To find the maximum magnetic field inside the conductor, we differentiate $B(r)$ with respect to $r$ and set it to zero: $\frac{dB(r)}{dr} = \frac{\mu_0 J_0}{2} \left[1-\frac{2r}{3R}\right]$ Setting $\frac{dB(r)}{dr} = 0$: $1-\frac{2r}{3R} = 0 \implies r = \frac{3R}{2}$

This value $r = \frac{3R}{2}$ is greater than $R$, meaning the maximum of the function $B(r)$ occurs outside the range $r \le R$. Since the second derivative $\frac{d^2B(r)}{dr^2} = -\frac{\mu_0 J_0}{3R}$ is negative, the function is concave down. This implies that within the range $0 \le r \le R$, $B(r)$ is monotonically increasing. Therefore, the maximum magnetic field inside the conductor occurs at $r=R$.
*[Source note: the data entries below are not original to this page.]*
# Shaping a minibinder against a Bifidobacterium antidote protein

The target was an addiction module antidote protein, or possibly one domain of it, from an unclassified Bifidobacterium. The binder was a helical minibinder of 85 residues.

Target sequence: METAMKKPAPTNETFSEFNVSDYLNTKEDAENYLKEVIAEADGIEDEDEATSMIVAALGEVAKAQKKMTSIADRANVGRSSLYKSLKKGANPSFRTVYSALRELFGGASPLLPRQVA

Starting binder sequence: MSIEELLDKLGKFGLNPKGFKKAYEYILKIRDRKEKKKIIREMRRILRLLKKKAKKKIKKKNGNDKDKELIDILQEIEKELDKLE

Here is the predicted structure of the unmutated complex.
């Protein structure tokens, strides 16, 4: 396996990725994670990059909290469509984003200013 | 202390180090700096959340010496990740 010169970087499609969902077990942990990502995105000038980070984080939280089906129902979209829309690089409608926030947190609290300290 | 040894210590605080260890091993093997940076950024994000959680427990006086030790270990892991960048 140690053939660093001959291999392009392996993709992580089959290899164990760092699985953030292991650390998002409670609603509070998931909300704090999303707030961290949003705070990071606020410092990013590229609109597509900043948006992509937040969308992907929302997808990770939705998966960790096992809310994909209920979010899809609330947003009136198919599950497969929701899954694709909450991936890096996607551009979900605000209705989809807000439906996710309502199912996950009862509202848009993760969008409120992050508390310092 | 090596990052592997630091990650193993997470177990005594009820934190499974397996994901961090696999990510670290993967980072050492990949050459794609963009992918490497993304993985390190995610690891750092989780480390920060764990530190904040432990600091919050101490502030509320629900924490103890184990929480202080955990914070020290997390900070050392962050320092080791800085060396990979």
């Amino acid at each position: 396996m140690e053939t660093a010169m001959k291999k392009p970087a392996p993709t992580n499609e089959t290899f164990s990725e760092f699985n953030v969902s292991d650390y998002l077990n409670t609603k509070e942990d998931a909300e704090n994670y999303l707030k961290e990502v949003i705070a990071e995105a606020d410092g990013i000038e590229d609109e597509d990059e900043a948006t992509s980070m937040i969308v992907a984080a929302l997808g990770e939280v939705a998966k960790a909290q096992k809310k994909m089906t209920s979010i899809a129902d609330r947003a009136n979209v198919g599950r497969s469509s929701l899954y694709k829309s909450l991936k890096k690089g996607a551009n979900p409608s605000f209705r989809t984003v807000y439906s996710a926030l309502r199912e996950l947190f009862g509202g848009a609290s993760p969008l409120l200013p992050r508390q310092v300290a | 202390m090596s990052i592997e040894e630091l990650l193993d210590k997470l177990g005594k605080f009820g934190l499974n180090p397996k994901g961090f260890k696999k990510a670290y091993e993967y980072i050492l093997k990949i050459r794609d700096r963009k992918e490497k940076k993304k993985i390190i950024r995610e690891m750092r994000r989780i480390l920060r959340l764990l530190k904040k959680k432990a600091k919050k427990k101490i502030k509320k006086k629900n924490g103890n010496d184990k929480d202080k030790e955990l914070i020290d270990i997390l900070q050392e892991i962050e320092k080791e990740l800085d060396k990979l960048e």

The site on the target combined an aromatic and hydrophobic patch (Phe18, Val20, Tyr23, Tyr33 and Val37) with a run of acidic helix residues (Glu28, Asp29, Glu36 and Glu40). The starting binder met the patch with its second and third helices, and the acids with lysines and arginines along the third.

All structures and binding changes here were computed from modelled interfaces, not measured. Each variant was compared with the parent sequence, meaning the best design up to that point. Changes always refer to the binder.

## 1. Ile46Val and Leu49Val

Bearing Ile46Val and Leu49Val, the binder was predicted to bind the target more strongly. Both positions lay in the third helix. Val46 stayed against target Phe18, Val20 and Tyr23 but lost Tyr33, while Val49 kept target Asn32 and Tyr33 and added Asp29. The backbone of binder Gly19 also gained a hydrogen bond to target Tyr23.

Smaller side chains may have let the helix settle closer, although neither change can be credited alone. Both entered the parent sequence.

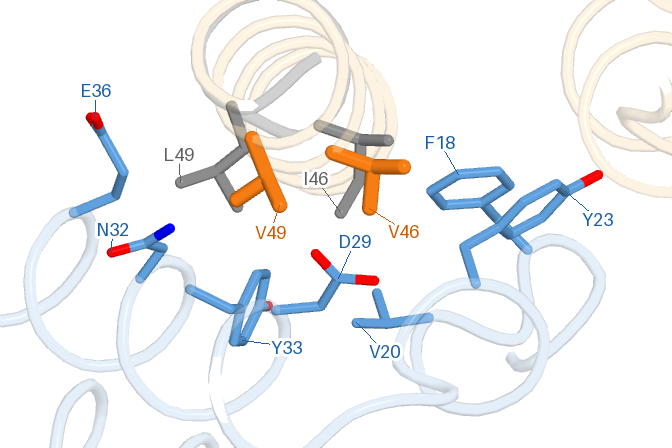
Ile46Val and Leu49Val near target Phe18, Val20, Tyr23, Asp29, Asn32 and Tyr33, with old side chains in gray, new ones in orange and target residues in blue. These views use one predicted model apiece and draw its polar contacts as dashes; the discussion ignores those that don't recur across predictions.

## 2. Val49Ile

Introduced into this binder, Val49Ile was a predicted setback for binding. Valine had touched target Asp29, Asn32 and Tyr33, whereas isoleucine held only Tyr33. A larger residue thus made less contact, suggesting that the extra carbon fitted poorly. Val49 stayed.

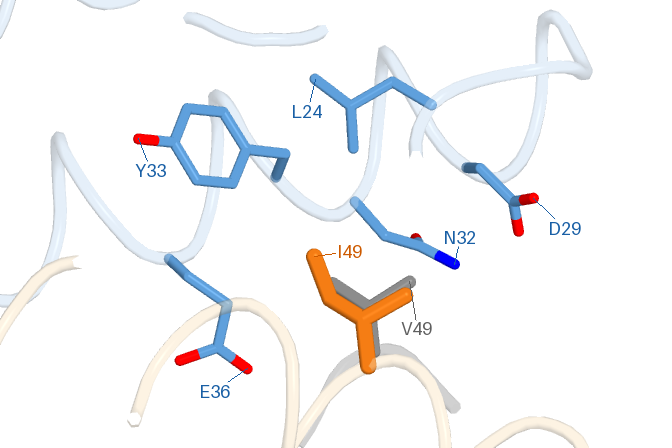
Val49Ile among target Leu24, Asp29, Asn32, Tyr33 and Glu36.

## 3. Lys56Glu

Let's calculate $B(R)$: $B(R) = \frac{\mu_0 J_0 R}{2} \left[1-\frac{R}{3R}\right] = \frac{\mu_0 J_0 R}{2} \left[1-\frac{1}{3}\right]$ $B(R) = \frac{\mu_0 J_0 R}{2} \left[\frac{2}{3}\right] = \frac{\mu_0 J_0 R}{3}$

2. Magnetic Field outside the conductor ($r > R$)
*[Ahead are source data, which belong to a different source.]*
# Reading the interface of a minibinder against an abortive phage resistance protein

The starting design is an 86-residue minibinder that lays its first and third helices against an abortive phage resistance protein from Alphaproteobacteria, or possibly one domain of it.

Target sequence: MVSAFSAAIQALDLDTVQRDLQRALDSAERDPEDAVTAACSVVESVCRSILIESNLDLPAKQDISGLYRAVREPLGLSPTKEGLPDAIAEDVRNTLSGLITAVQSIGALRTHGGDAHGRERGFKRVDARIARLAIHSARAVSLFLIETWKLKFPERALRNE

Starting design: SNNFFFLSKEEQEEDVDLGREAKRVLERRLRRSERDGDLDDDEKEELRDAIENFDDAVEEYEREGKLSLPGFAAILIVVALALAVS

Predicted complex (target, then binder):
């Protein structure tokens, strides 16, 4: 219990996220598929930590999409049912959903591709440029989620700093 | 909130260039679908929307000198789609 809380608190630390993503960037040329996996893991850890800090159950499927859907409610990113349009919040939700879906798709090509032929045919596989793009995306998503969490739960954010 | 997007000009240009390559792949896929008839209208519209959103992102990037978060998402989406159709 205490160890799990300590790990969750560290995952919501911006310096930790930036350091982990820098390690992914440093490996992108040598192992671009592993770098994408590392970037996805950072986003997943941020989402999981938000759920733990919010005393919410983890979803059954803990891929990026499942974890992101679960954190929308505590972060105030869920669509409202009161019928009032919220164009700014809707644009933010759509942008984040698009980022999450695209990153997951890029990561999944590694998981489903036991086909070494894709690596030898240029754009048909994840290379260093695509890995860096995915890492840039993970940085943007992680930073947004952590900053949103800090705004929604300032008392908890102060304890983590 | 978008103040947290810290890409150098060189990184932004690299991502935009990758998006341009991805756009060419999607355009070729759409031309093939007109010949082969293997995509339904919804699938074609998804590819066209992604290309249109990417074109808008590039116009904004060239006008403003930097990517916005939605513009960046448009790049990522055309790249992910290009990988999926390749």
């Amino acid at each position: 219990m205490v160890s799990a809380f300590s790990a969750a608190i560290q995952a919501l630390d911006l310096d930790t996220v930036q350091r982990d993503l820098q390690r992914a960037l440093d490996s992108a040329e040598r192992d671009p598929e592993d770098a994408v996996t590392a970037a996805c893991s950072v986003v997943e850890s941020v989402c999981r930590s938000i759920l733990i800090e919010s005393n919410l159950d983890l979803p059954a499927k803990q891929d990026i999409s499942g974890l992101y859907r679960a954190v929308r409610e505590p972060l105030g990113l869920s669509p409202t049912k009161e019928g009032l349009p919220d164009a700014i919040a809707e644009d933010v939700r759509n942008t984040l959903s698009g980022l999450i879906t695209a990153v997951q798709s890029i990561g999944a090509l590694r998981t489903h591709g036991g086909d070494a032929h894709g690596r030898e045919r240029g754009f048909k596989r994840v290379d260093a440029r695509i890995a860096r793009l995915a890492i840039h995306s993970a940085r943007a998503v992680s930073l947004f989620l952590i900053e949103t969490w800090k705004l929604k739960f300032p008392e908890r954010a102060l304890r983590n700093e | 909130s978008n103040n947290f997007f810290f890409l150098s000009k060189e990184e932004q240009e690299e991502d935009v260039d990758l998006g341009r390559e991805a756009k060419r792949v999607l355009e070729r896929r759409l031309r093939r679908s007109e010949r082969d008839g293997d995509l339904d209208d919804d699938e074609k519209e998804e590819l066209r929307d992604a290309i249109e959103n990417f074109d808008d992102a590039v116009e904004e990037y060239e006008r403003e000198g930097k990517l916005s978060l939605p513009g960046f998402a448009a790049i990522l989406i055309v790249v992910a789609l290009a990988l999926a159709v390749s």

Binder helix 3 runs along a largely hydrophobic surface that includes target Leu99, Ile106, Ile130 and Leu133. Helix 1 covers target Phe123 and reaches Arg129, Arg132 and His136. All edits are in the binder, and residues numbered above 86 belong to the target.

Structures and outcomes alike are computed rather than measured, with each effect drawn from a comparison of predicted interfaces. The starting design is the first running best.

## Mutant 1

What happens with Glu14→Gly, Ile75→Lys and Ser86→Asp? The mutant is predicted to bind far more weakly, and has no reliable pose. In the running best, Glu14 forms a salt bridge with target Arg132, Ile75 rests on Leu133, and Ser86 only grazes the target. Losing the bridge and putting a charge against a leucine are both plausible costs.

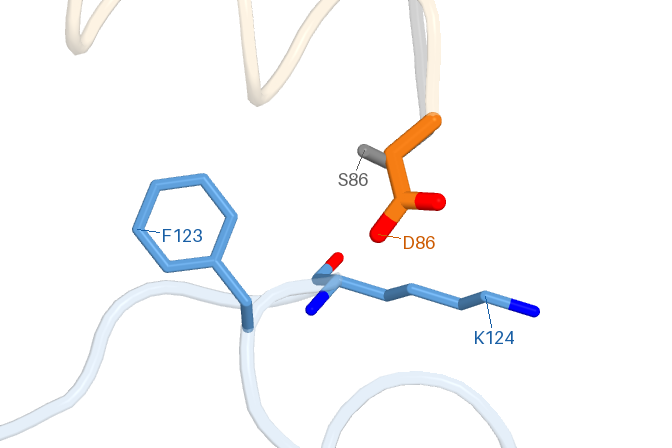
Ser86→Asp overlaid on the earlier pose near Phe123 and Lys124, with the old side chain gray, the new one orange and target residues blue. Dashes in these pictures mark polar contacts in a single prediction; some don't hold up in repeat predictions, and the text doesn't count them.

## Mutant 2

For an Amperian loop of radius $r$ outside the conductor, the enclosed current $I_{enc}$ is the total current flowing through the conductor. $I_{total} = \int_0^R J(r') (2\pi r') dr'$ Using the expression for $I_{enc}$ derived above and setting $r=R$: $I_{total} = \pi J_0 R^2 \left[1-\frac{R}{3R}\right] = \pi J_0 R^2 \left[\frac{2}{3}\right]$ $I_{total} = \frac{2\pi J_0 R^2}{3}$

Now, apply Ampere's Law for $r > R$: $B(r) (2\pi r) = \mu_0 I_{total}$ $B(r) (2\pi r) = \mu_0 \frac{2\pi J_0 R^2}{3}$ $B(r) = \frac{\mu_0 J_0 R^2}{3r}$ for $r > R$.
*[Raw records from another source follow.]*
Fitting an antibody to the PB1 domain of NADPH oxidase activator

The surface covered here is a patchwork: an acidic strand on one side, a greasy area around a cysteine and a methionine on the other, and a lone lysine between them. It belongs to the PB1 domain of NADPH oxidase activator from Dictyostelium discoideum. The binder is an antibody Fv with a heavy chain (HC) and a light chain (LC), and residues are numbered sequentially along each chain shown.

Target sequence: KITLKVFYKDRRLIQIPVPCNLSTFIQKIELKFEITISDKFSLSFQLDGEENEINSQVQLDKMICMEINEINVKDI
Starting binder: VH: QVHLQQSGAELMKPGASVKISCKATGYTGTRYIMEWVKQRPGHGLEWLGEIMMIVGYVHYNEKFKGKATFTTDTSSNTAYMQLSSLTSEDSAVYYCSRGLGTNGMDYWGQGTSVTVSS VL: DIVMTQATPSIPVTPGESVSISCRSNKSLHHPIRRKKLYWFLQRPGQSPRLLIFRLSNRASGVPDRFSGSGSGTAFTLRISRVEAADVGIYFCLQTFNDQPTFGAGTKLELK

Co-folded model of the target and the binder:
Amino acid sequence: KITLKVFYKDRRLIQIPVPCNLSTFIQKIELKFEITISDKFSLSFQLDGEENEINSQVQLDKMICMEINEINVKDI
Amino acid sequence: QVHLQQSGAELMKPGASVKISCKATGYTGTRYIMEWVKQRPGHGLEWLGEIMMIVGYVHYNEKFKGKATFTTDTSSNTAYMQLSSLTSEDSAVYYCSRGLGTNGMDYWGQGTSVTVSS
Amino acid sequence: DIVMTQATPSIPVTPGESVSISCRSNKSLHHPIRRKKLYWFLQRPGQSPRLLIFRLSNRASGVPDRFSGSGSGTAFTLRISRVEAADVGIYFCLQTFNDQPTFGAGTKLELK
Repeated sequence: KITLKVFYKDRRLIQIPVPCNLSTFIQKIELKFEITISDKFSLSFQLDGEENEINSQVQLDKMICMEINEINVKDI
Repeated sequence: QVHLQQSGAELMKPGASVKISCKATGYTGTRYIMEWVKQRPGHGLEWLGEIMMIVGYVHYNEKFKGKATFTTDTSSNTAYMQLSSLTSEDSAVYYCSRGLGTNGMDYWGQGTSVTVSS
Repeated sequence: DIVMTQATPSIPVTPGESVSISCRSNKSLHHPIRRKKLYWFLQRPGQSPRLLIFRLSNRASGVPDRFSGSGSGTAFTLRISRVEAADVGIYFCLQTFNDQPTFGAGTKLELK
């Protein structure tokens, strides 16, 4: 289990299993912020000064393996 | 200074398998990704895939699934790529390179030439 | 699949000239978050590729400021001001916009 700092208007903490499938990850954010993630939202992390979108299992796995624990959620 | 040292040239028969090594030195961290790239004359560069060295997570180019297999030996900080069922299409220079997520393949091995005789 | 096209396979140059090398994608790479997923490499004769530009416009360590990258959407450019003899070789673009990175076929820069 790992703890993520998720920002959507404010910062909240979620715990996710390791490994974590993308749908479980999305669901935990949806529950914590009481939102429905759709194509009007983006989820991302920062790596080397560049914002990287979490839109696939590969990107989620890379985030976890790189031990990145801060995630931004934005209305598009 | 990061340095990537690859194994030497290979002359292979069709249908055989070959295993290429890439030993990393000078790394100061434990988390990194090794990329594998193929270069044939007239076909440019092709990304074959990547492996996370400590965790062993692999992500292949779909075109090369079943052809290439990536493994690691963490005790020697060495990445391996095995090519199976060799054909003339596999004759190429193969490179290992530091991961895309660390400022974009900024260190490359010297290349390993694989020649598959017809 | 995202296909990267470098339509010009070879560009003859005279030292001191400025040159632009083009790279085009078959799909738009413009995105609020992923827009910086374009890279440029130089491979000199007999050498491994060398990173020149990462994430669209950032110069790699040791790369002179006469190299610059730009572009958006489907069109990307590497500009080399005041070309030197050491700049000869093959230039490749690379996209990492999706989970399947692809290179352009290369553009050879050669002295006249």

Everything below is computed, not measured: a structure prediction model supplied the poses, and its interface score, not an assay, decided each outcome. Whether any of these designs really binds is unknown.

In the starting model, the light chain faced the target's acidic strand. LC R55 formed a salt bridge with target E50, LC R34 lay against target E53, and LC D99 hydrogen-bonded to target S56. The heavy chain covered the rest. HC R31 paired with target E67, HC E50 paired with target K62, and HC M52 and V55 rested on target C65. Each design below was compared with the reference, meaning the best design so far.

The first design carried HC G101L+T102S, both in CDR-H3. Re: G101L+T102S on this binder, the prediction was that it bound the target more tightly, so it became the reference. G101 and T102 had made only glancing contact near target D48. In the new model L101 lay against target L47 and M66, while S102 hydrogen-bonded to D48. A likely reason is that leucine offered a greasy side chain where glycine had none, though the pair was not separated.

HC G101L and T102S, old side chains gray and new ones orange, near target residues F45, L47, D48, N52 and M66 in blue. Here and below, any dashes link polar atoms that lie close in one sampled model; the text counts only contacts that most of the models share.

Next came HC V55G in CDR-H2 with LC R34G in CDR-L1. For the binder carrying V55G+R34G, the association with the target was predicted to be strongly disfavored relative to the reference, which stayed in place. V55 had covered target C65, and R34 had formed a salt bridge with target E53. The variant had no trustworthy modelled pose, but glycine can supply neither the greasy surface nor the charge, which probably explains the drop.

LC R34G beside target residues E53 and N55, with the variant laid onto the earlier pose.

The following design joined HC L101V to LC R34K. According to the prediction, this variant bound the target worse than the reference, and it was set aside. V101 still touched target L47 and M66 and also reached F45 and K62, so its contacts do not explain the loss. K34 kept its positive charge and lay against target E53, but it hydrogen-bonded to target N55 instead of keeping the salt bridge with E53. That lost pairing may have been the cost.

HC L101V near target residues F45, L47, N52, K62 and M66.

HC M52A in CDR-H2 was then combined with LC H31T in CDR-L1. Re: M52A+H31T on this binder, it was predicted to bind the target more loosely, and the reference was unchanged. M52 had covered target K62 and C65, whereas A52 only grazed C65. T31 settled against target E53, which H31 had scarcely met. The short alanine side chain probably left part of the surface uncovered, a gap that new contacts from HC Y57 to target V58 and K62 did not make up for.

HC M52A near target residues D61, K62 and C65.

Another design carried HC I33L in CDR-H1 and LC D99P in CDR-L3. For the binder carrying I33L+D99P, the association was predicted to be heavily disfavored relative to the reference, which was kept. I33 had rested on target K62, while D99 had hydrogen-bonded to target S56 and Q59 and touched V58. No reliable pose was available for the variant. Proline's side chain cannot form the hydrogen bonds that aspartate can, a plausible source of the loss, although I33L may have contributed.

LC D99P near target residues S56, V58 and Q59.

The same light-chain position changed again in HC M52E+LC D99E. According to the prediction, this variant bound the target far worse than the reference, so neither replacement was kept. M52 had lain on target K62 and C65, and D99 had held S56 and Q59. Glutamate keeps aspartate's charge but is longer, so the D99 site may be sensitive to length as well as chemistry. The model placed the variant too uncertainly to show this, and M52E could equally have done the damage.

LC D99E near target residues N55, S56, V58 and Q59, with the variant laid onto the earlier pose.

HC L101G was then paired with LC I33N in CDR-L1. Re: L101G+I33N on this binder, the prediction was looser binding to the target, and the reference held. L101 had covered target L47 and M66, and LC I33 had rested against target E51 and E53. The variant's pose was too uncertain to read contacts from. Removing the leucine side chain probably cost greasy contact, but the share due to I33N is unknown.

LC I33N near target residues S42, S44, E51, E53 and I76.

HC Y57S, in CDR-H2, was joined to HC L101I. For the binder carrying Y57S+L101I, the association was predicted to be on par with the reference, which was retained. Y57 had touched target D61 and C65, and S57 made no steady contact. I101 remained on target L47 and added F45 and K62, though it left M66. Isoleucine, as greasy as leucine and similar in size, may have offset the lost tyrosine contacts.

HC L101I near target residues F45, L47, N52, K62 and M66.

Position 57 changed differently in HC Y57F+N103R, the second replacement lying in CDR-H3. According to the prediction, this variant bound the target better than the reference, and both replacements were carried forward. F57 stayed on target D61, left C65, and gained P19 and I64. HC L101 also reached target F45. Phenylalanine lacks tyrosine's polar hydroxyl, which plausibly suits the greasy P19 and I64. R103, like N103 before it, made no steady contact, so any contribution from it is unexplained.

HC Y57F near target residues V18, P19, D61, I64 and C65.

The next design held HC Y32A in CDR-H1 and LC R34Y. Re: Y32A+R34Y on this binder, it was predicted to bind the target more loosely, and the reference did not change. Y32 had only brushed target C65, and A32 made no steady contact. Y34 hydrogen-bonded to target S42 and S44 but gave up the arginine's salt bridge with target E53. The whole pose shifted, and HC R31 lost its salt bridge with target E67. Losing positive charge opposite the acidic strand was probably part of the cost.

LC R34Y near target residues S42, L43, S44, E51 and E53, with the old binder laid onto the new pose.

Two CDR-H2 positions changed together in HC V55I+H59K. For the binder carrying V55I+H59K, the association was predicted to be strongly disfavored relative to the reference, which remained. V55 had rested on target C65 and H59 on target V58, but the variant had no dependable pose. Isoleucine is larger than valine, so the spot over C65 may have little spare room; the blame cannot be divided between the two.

For $r > R$, the magnetic field $B(r)$ is inversely proportional to $r$, which means it continuously decreases as $r$ increases. Therefore, the maximum magnetic field outside the conductor occurs at $r=R$. At $r=R$, $B(R) = \frac{\mu_0 J_0 R^2}{3R} = \frac{\mu_0 J_0 R}{3}$.

3. Overall Maximum Magnetic Field

Comparing the magnetic field behavior:

• For $r \le R$, $B(r)$ increases from $0$ at $r=0$ to $\frac{\mu_0 J_0 R}{3}$ at $r=R$.
• For $r > R$, $B(r)$ decreases from $\frac{\mu_0 J_0 R}{3}$ at $r=R$ towards $0$ as $r \to \infty$.

Thus, the maximum magnetic field occurs at the surface of the conductor, i.e., at $r=R$, and its value is $\frac{\mu_0 J_0 R}{3}$.

Evaluating the options: (A) Maximum magnetic field is at $r = R$. (True) (B) Maximum magnetic field is at $r = 2R/3$. (False, as $B(R) > B(2R/3)$) (C) Maximum magnetic field is $\frac{\mu_0J_0R}{6}$. (False, the value is $\frac{\mu_0J_0R}{3}$) (D) Maximum magnetic field is $\frac{\mu_0J_0R}{3}$. (True)

Both statements (A) and (D) are correct.